Initiatives include advancing precision medicine in Israel, promoting humanities research and teaching, upgrading teachers' professional development, Arab employment, advancing excellent Arab students in Science and Technology, advancing marine ecosystems and river rehabilitation.

==History==
Yad Hanadiv commemorates Baron Edmond James de Rothschild ("Hanadiv Hayadua" – “The well-known benefactor”), and continues the spirit and legacy of the Rothschild Family. The Foundation was established in its current form in 1958. Its first chairperson was Dorothy de Rothschild, who served in this position until 1988. In 1989 Lord Jacob Rothschild was appointed chair. In 2018, the Hon. Dame Hannah Rothschild DBE CBE assumed the position of chair and Lord Rothschild became Yad Hanadiv's president, a role he held until his death in 2024. The Foundation is guided by a Board of Trustees led by the Rothschild family. As of 2025, the Chief Executive of the Foundation is Professor Yigal Mersel.

==Projects==
===Past projects===
Yad Hanadiv was instrumental in the construction of the Knesset building and the Supreme Court of Israel, and in the establishment of Israeli Educational Television, The Open University, The Centre for Educational Technology, Centre for Science Education (HEMDA), MANOF Youth Village, The Jerusalem Music Centre at Mishkenot Sha’ananim, The Institute for Advanced Studies, The Water Research Institute at the Technion, The Environment and Health Fund, The Israel Institute for School Leadership (Avney Rosha), the GuideStar Israel database of non-profit organizations, and other institutions.

===Ongoing projects===
- The Academic Excellence Programme aims to nurture a diverse group of outstanding individuals in the sciences and arts, and to enhanceing the impact of academic excellence on Israeli society.
- The Environment Programme workes to improve the health and resilience of ecological systems, in natural, agricultural and urban areas, for the benefit of people and nature.
- The Early Childhood Programme focuses on raising the quality of care for infants and preschool children from lower socio-economic backgrounds and high-risk populations.
- The Arab Community Programme is dedicated to supporting the integration of young Arab women and men into the Israeli economy and society.
- The Education Programme strives to support quality formal and informal educational opportunities for elementary and middle- school children from lower socio-economic backgrounds.

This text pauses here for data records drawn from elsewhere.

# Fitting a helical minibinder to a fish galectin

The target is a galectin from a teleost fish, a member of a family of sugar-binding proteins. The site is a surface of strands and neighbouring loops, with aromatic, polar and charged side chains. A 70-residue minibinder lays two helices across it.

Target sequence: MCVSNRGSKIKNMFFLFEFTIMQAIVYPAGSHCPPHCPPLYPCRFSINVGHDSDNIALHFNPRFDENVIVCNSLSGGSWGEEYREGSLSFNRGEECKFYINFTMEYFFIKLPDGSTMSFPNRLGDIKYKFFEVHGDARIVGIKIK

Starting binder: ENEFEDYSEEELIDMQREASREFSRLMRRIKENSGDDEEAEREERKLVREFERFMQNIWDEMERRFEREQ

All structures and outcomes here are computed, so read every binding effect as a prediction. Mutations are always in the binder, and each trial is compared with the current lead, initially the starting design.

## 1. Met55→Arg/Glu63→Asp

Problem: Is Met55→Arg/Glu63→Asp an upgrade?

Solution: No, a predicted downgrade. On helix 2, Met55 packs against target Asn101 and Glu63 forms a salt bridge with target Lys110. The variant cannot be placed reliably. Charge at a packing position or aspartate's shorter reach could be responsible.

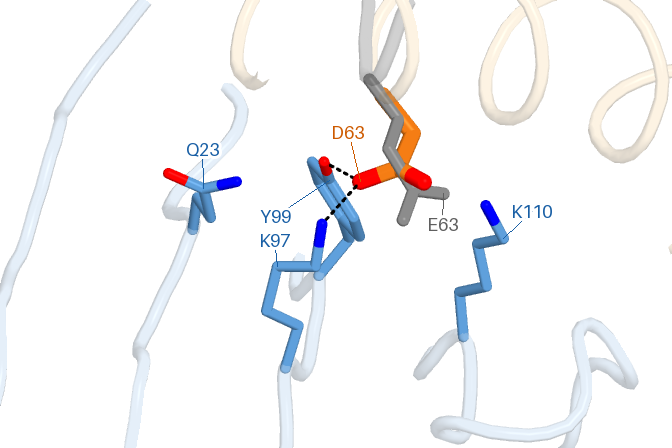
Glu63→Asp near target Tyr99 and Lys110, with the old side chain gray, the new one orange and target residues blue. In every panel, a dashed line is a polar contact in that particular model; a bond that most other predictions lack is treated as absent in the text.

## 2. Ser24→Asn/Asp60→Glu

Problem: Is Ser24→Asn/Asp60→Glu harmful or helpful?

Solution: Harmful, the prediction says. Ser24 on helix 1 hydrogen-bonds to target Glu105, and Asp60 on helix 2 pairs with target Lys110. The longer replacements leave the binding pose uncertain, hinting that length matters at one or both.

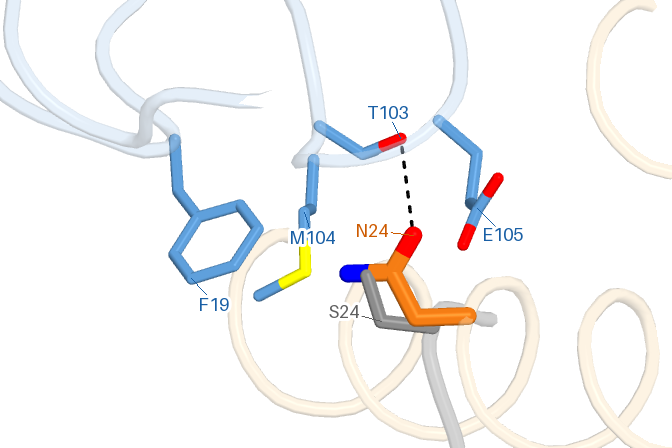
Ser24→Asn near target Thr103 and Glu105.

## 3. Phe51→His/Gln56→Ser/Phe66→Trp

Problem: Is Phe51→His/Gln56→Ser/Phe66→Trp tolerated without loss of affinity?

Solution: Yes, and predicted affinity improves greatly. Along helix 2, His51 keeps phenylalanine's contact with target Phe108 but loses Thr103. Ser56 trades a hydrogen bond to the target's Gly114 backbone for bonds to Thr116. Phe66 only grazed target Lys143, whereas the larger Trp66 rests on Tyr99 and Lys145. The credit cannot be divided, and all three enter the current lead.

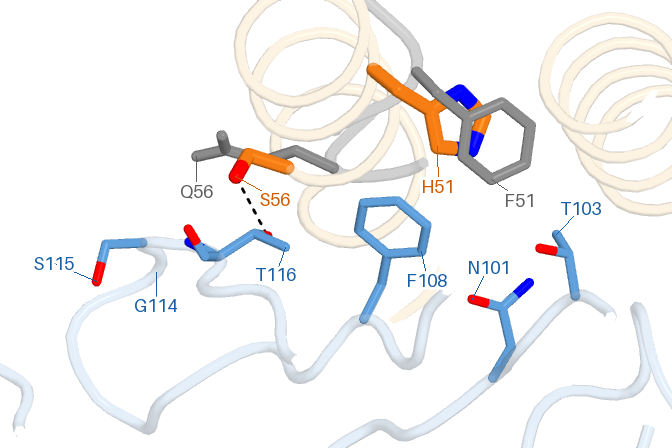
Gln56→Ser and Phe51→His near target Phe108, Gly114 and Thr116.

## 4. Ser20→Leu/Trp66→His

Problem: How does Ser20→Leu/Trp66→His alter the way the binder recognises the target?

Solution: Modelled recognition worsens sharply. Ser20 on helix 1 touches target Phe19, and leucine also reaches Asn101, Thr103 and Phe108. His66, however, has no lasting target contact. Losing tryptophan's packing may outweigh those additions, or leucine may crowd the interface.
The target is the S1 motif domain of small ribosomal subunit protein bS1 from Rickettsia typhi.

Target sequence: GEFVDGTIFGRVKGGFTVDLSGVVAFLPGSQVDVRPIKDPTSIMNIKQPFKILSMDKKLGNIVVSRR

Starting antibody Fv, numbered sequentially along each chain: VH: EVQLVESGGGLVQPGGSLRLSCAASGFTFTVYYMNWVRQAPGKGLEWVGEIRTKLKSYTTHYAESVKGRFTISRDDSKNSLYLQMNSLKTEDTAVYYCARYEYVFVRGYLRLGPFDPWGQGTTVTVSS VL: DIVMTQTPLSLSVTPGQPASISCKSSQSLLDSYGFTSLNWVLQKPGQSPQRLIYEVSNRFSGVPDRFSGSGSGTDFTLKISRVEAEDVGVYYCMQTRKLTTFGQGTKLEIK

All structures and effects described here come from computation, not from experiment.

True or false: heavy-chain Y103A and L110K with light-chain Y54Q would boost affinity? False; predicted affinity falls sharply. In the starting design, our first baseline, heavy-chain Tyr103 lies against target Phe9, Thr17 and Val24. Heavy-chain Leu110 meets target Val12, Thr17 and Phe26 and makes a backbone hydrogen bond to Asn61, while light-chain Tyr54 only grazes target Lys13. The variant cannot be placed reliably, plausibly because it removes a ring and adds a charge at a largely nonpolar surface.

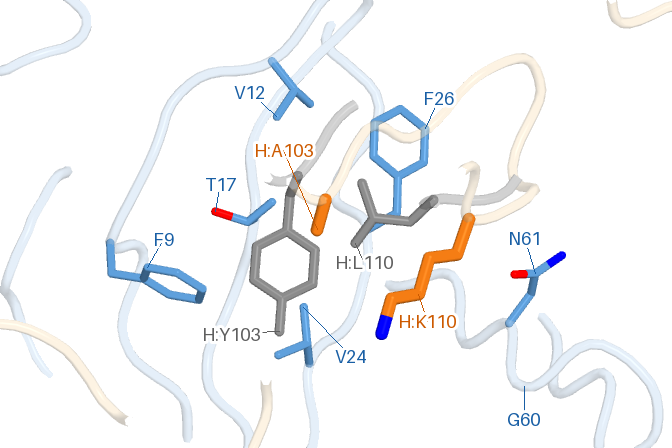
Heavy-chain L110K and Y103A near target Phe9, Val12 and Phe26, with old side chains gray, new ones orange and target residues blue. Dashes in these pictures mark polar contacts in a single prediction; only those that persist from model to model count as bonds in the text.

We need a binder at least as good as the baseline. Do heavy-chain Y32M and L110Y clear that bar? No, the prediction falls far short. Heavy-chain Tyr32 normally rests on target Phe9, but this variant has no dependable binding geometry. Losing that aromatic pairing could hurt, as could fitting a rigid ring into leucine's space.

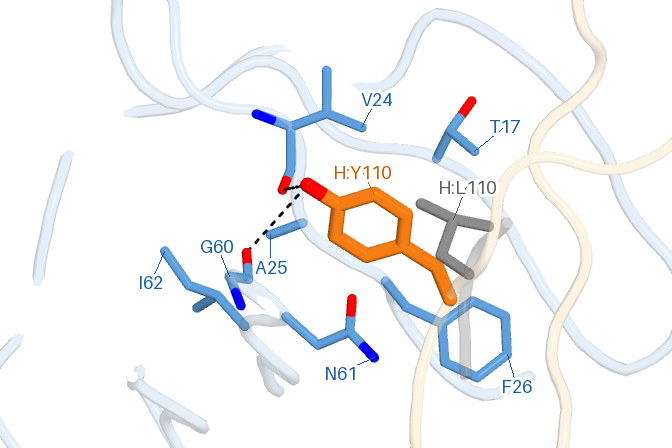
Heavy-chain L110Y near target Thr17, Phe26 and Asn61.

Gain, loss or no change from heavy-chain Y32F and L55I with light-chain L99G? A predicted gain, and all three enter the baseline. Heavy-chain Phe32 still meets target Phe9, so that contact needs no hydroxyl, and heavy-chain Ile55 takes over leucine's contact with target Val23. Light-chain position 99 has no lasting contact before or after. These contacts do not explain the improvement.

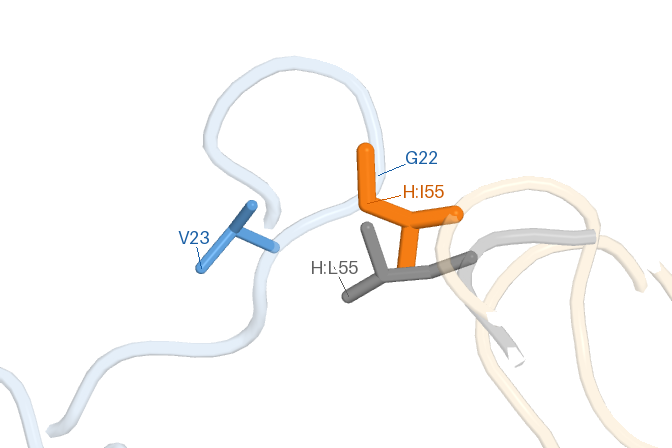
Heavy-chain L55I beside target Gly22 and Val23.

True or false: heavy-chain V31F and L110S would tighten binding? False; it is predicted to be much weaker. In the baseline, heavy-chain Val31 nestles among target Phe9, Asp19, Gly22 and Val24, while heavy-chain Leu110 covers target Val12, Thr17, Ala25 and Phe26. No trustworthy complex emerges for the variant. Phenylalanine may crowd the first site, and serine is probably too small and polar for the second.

==Prizes and Fellowships==
The Foundation grants prizes and fellowships through several programmes:
- The Rothschild Prize, awarded biennially in recognition of original and outstanding published work in Mathematics/Computer Sciences and Engineering, Chemical Sciences and Physical Sciences, Life Sciences, Jewish Studies, Humanities, Social Sciences and the Arts.
- The Rothschild Fellowship awarded to outstanding young researchers who seek to pursue postdoctoral studies outside Israel.
- The Rothschild Prize in Education in memory of Max Rowe.
- The Michael Bruno Memorial Award launched in 1999 to encourage outstanding researchers at the beginning of their scientific careers, was granted directly by Yad Hanadiv between 1999 and 2011 to promising researchers who had achieved exceptional distinction in their fields. Since 2002,the award has been conferred by the Israel Institute for Advanced Studies at The Hebrew University of Jerusalem, with the ongoing support of Yad Hanadiv.

== National Library of Israel ==
Yad Hanadiv's support for the National Library renewal includes funding, for construction of the new National Library building on a triangular plot facing the Knesset building, which was donated by the Israeli government. The new building, which opened its doors to the public in 2023, was designed by the Swiss firm of Herzog & de Meuron.